Data supplied:
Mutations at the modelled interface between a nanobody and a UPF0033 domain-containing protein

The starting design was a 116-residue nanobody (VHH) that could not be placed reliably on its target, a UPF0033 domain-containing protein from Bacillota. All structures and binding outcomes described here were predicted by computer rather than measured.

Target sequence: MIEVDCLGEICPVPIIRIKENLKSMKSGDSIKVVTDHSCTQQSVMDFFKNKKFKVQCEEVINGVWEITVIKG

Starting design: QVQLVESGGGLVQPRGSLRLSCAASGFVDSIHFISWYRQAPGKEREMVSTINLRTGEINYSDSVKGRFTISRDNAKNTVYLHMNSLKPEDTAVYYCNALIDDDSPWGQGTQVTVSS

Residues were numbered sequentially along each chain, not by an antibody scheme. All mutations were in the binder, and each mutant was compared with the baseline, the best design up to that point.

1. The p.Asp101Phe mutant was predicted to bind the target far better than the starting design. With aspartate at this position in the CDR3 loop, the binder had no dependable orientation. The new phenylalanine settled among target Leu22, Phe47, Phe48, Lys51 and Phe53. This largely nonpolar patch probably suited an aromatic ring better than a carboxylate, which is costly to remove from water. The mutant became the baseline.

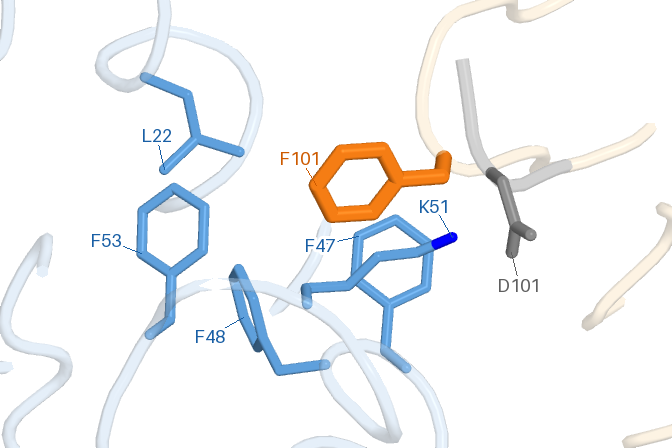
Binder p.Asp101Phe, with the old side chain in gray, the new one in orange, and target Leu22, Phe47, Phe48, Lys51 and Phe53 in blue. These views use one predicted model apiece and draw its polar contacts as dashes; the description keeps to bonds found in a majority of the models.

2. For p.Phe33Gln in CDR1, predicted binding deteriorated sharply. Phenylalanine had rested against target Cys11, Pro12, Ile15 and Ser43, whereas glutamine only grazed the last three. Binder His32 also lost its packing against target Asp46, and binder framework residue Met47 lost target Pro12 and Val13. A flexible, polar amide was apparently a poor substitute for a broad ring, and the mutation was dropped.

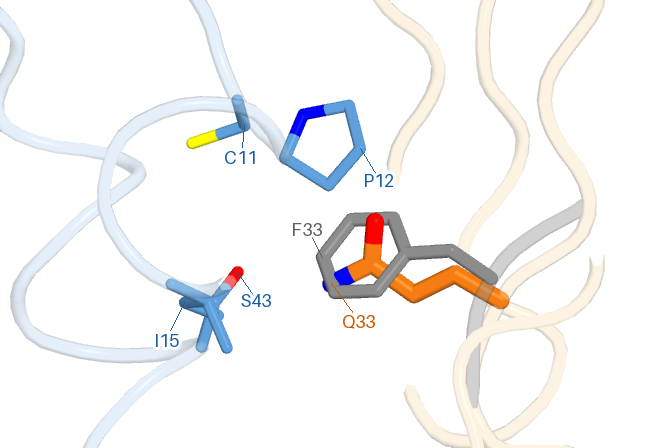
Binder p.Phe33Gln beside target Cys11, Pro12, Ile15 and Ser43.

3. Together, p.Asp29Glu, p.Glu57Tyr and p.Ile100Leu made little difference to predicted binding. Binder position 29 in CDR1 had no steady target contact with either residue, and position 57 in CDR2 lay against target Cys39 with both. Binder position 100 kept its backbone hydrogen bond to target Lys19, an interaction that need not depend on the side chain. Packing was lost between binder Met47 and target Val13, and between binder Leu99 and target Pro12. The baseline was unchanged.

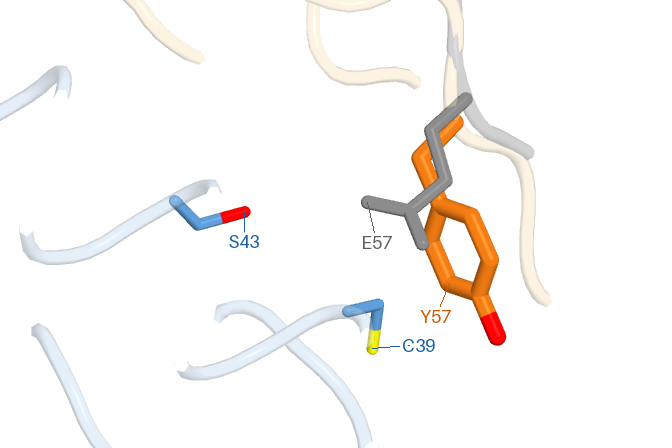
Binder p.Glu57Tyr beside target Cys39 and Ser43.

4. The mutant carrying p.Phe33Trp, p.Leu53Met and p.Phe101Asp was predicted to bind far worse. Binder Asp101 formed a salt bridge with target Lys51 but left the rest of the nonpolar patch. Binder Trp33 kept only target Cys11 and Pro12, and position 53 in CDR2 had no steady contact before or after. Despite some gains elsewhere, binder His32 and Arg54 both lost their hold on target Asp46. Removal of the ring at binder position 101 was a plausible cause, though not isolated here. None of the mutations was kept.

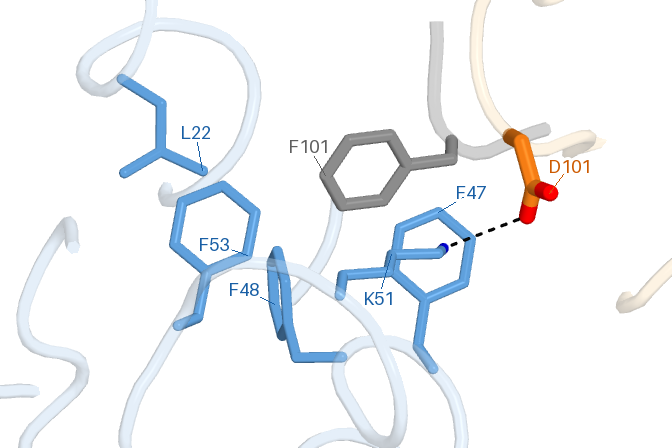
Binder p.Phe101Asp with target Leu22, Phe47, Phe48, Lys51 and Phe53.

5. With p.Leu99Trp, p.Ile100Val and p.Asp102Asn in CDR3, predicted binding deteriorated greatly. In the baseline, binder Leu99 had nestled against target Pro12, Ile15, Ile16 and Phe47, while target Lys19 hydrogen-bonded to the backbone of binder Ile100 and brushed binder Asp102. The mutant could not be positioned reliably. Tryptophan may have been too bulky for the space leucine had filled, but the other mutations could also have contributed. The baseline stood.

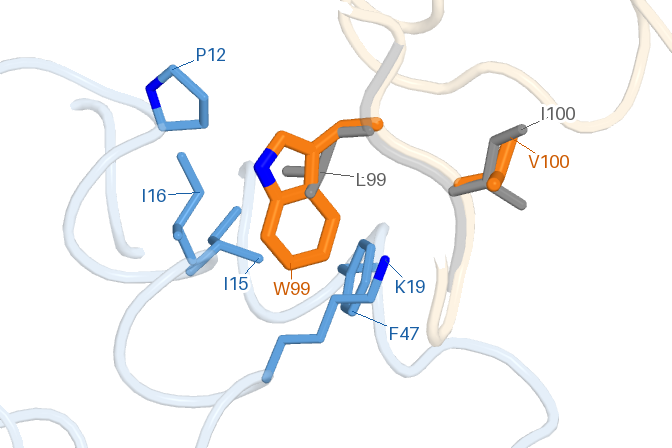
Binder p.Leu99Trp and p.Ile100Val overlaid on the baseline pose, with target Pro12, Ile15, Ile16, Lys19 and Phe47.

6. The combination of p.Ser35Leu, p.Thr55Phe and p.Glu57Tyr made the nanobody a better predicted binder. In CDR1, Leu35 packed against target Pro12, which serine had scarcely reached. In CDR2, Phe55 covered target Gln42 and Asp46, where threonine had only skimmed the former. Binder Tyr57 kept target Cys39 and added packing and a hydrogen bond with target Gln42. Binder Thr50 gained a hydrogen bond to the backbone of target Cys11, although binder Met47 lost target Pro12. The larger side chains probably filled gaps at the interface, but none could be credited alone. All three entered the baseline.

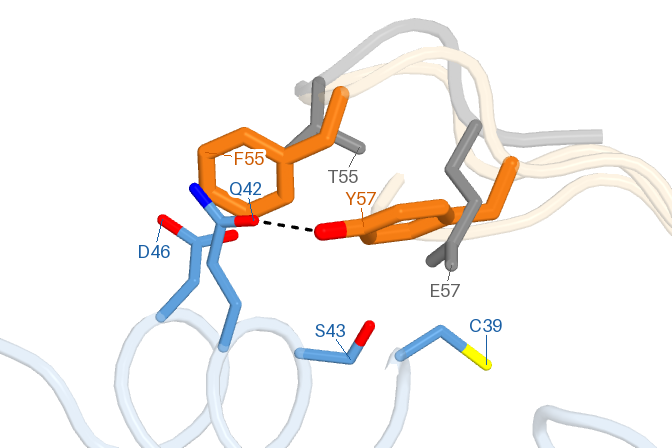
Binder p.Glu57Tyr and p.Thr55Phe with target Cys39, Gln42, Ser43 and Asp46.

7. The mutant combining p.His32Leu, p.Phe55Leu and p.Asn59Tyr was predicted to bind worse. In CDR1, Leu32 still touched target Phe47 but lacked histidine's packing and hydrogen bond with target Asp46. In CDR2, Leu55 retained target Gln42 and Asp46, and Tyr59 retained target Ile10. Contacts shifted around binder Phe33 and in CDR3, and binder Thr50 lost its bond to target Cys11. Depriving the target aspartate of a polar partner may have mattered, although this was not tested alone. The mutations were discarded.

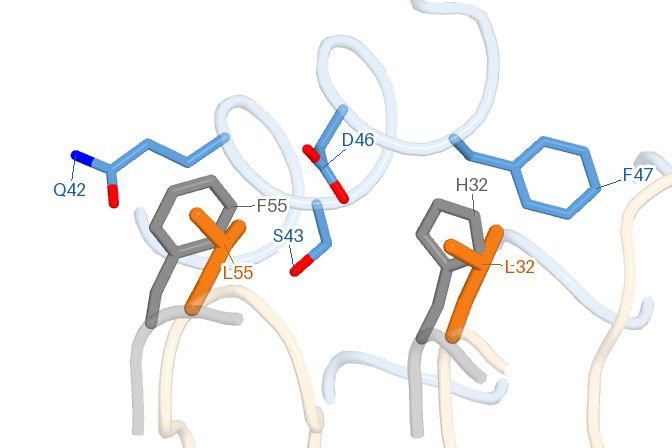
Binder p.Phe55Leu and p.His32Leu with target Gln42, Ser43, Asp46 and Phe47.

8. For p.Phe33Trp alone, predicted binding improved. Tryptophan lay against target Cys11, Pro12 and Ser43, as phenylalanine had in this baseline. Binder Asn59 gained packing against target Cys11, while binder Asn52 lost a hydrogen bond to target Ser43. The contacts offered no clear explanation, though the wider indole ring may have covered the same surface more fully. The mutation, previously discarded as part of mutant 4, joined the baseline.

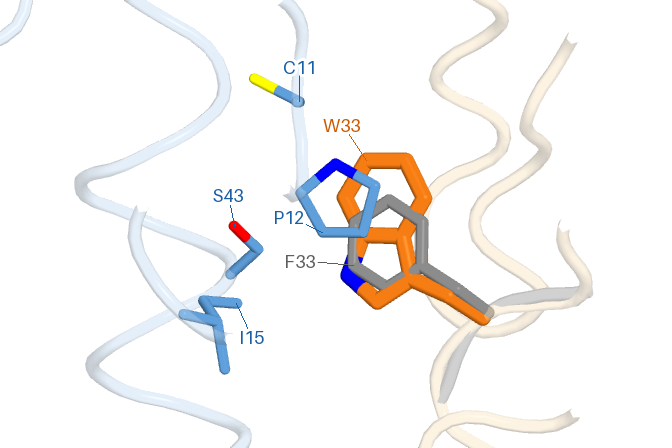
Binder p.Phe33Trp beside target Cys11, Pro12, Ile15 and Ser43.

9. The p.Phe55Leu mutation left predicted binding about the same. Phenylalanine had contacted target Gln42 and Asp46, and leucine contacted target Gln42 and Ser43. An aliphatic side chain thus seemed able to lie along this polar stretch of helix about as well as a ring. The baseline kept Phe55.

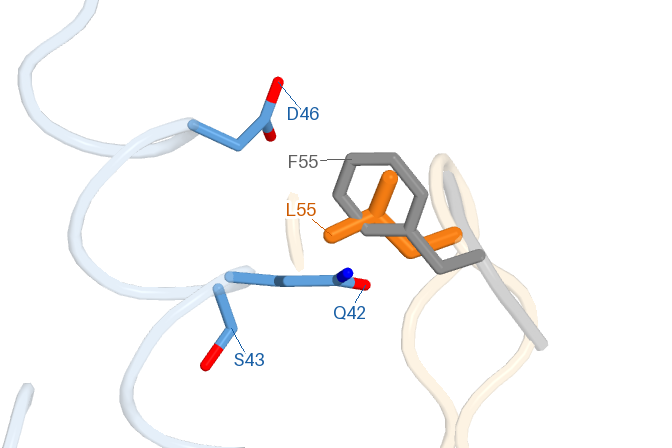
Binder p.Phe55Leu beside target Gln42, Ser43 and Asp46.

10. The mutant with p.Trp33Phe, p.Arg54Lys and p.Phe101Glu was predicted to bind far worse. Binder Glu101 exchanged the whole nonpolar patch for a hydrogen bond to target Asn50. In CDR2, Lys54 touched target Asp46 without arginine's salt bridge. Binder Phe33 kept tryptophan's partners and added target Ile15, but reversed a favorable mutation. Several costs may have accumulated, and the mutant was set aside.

Task to carry out:
What you return must match, character for character, the lines above from the one with "Binder p.Phe55Leu and" through the one with "9. The p.Phe55Leu", minus any pictures.

Reply to the task:
Binder p.Phe55Leu and p.His32Leu with target Gln42, Ser43, Asp46 and Phe47.

8. For p.Phe33Trp alone, predicted binding improved. Tryptophan lay against target Cys11, Pro12 and Ser43, as phenylalanine had in this baseline. Binder Asn59 gained packing against target Cys11, while binder Asn52 lost a hydrogen bond to target Ser43. The contacts offered no clear explanation, though the wider indole ring may have covered the same surface more fully. The mutation, previously discarded as part of mutant 4, joined the baseline.

Binder p.Phe33Trp beside target Cys11, Pro12, Ile15 and Ser43.

9. The p.Phe55Leu mutation left predicted binding about the same. Phenylalanine had contacted target Gln42 and Asp46, and leucine contacted target Gln42 and Ser43. An aliphatic side chain thus seemed able to lie along this polar stretch of helix about as well as a ring. The baseline kept Phe55.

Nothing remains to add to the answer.